Four months later, Hazare undertook another fast for the same cause when he saw that the government had not agreed to all their conditions and this time he captured the people's imagination - thanks to 24X7 TV coverage of his movement - like few have in the last few decades. He became a national icon when he was arrested Aug 16 before he began his fast and was put in Tihar jail and was released under mounting public pressure.
After 12 days of fasting and sustained media attention, fed astutely by his SMS-wielding tech-savvy minders, Hazare may have got unprecedented national limelight now, but the diminutive activist, clad in the traditional white kurta-pyjama and a Gandhi cap, has been a quiet revolutionary back in his home state Maharashtra for decades.
Much like Mahatma Gandhi, Anna Hazare -- born Kisan Baburao Hazare -- began his activist life in a humble way.
His first target was his own village, Ralegan Siddhi in Ahmednagar district. It was a miserable and drought-prone place with insufficient rainfall and lacking any economic base. In 1975, he launched watershed development programmes and persuaded people to change their ways and managed to transform the barely breathing village to one Mahatma Gandhi would have been proud of.
Years later, India honoured his work by awarding him a Padma Shri in 1990 and a Padma Bhushan in 1992. But, unlike many, he would not rest on his laurels. He unleashed a war on corruption, launching the Bhrashtachar Virodhi Jan Aandolan.
In 1989, Anna undertook a nine-day fast to support a farmers' stir to draw attention to the agrarian crisis and power shortage in the state. The government accepted most of the demands.
In 1995, his anti-corruption drive against the Shiv Sena-Bharatiya Janata Party (BJP) government of Maharashtra led to the resignation of three ministers - Shashikant Sutar, Mahadeo Shivankar and Baban Gholap.
In 2003, when Maharashtra had a Congress-Nationalist Congress Party (NCP) government, the tireless crusader went on fast against four ministers, Sureshdada Jain, Nawab Malik, Vijay Kumar Gavit and Padamsinh Patiln, whom he accused of being corrupt.
Hazare's reputation as a man of integrity gave him clout that his detractors find difficult to battle.
A self-made man with no airs, his father was an unskilled labourer.

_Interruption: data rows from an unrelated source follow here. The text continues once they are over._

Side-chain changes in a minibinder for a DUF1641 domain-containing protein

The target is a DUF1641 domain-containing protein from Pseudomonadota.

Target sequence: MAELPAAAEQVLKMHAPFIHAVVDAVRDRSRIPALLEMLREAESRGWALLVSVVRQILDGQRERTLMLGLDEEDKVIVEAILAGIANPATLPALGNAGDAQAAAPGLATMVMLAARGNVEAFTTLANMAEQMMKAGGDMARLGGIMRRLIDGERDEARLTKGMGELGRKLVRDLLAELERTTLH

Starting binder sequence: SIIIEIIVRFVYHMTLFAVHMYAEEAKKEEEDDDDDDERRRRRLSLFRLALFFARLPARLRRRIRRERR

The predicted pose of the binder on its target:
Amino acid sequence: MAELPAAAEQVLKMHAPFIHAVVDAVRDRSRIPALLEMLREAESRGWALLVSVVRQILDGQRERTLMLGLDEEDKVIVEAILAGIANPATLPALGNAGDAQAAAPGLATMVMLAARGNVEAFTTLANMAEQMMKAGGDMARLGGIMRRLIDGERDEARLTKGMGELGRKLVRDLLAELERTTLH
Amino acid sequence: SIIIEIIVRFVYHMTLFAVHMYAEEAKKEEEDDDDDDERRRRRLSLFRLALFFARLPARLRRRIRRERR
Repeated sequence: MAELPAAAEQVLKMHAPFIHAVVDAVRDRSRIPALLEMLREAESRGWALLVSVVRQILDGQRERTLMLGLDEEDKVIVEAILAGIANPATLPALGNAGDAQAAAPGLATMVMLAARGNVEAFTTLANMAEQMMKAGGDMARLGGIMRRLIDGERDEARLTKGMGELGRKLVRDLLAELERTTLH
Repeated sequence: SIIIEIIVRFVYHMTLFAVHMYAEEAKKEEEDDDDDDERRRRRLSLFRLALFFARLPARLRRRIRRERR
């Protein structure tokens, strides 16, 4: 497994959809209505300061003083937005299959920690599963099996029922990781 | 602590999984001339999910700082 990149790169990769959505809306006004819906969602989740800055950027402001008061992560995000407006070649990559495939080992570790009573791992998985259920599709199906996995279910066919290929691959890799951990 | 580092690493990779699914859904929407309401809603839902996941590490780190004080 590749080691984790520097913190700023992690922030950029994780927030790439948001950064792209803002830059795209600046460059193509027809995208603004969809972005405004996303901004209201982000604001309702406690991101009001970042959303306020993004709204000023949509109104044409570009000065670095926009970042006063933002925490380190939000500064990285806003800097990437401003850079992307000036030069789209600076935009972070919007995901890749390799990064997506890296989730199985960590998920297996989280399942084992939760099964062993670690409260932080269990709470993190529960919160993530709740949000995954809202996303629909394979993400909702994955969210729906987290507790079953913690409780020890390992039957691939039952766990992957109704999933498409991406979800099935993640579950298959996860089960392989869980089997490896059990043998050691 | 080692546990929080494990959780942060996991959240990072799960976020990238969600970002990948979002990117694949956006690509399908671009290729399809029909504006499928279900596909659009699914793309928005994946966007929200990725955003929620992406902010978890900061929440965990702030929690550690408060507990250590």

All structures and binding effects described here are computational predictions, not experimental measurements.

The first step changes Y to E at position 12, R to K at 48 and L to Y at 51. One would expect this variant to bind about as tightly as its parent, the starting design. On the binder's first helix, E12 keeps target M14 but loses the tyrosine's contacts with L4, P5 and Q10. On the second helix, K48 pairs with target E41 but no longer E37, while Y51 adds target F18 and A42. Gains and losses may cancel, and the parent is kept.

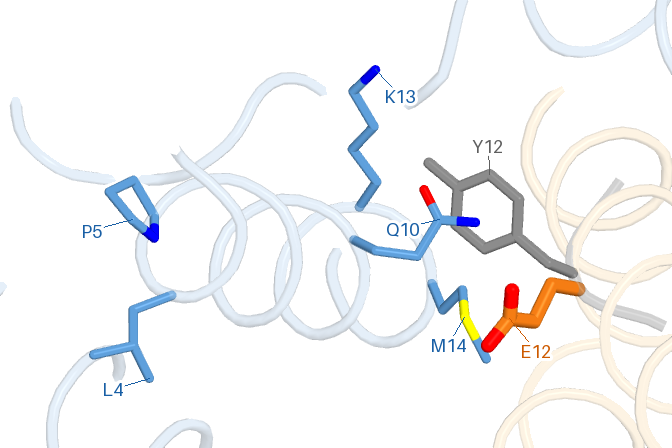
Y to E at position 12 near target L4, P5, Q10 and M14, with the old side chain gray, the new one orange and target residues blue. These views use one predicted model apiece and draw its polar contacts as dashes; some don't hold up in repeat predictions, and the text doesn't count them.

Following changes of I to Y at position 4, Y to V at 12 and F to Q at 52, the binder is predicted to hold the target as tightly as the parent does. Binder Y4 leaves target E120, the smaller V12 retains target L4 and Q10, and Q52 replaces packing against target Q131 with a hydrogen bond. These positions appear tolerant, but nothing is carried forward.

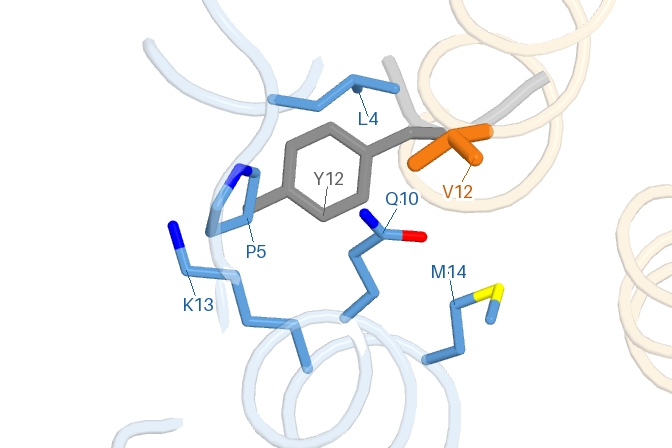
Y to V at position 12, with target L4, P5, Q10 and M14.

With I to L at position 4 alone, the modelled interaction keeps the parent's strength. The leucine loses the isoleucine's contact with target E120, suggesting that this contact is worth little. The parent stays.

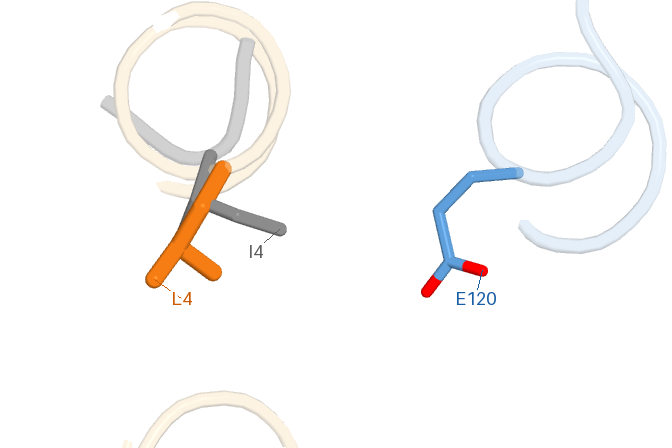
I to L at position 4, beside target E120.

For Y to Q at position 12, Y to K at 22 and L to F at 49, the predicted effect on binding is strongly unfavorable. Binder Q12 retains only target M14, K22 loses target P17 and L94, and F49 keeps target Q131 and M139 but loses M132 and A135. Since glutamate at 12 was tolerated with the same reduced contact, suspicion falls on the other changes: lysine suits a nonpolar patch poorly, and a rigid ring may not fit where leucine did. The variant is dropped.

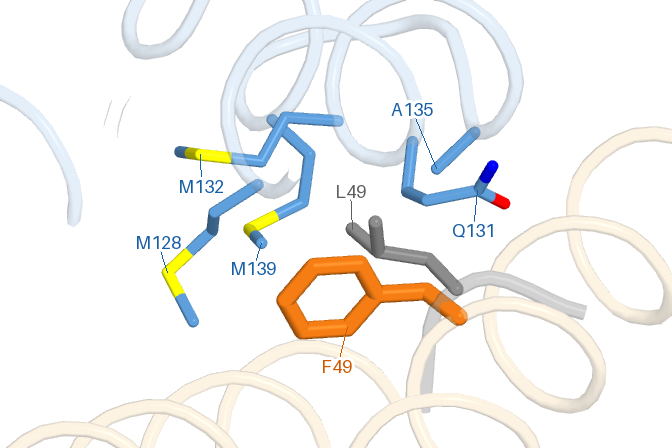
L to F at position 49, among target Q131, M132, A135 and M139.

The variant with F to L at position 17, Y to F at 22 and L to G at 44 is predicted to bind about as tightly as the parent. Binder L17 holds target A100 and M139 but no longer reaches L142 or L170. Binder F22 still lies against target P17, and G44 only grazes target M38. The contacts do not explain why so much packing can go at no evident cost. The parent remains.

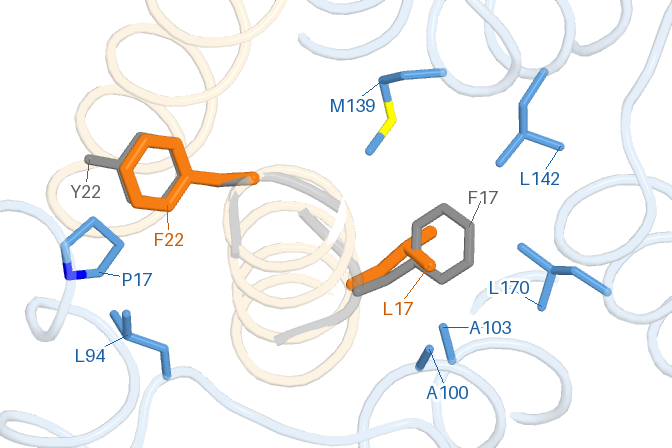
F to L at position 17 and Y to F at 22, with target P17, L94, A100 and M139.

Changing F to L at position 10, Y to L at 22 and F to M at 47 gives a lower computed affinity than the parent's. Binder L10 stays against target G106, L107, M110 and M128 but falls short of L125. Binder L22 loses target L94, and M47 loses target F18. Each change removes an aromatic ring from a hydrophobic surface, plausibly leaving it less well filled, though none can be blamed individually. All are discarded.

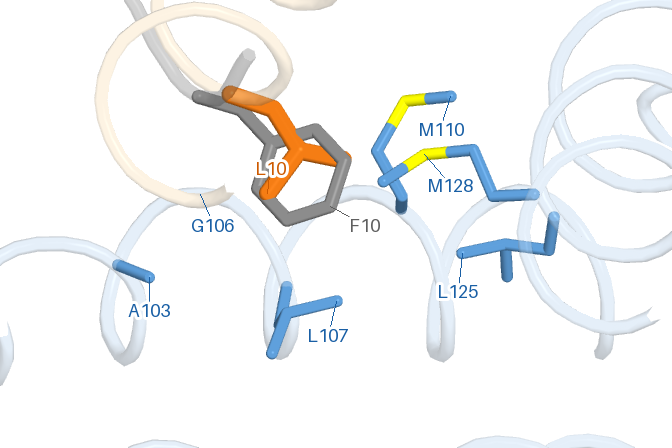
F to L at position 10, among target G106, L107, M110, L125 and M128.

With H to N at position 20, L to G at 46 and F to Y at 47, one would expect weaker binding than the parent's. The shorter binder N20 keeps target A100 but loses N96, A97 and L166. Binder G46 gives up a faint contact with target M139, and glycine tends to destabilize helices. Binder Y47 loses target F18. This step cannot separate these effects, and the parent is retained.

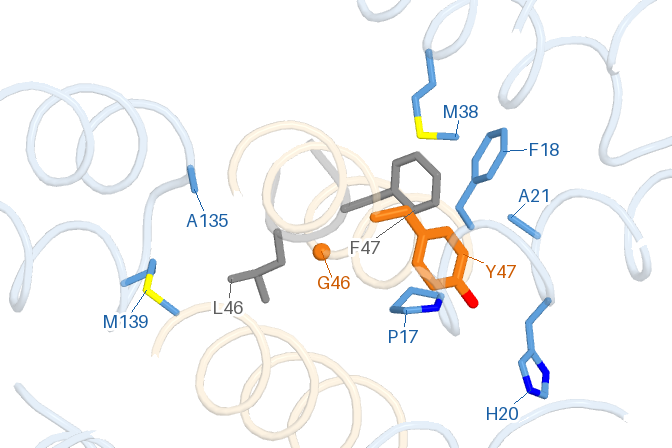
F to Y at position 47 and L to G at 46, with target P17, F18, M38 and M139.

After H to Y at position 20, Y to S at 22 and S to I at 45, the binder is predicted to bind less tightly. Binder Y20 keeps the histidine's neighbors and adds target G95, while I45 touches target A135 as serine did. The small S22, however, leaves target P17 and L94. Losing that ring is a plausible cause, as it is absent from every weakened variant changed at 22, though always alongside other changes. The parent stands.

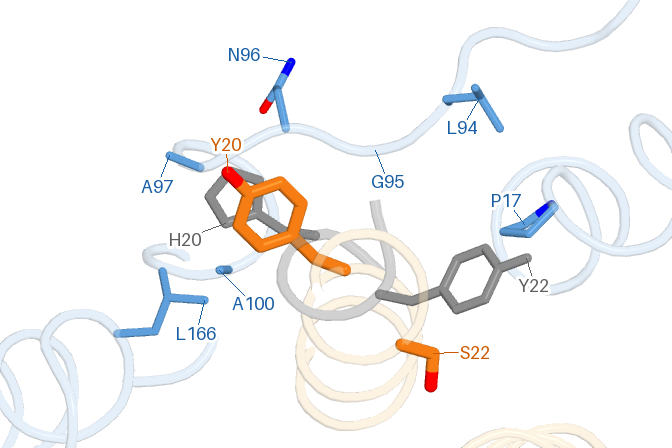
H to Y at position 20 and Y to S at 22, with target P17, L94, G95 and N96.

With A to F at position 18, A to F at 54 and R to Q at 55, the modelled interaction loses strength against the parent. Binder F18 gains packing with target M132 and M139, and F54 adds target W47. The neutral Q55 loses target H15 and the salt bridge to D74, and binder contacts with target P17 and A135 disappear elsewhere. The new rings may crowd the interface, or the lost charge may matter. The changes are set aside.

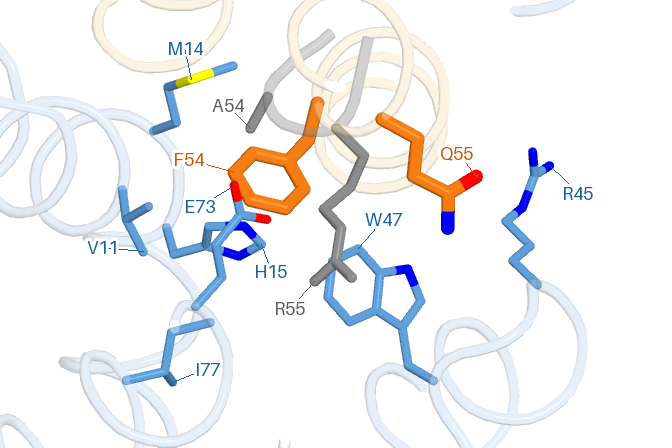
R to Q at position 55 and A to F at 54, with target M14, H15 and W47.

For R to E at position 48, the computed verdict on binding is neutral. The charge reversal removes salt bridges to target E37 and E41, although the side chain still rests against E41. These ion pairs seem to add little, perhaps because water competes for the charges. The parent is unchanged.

Out of school, Hazare sold flowers and set up a floral shop in Mumbai before the Chinese attack of 1962 led him into the army.
It was while in the army that he was exposed to the works of Swami Vivekananda, Mahatma Gandhi and Acharya Vinoba Bhave, spiritual philosophers and leaders who captured his imagination.
As an activist, Hazare also fought for the rights of tribals, the lowliest of the lowliest.
But he realised that nothing could be achieved until people were empowered. And so he campaigned extensively for the right to information, travelling for more than 12,000 km in Maharashtra, creating awareness about the legislation.
Now Hazare, using the satyagrahi's time-tested weapon of hunger strike, has spawned a mass movement that has forced the government to accept his demand for a stringent anti-corruption law that could bring cabinet secretary as well as a lowly clerk within the ambit of Lokpal bill.
It's not often an individual morphs into a mantra, but Anna Hazare has become one, inspiring the apathetic middle class to shed its indifference and become proactive catalyst of change.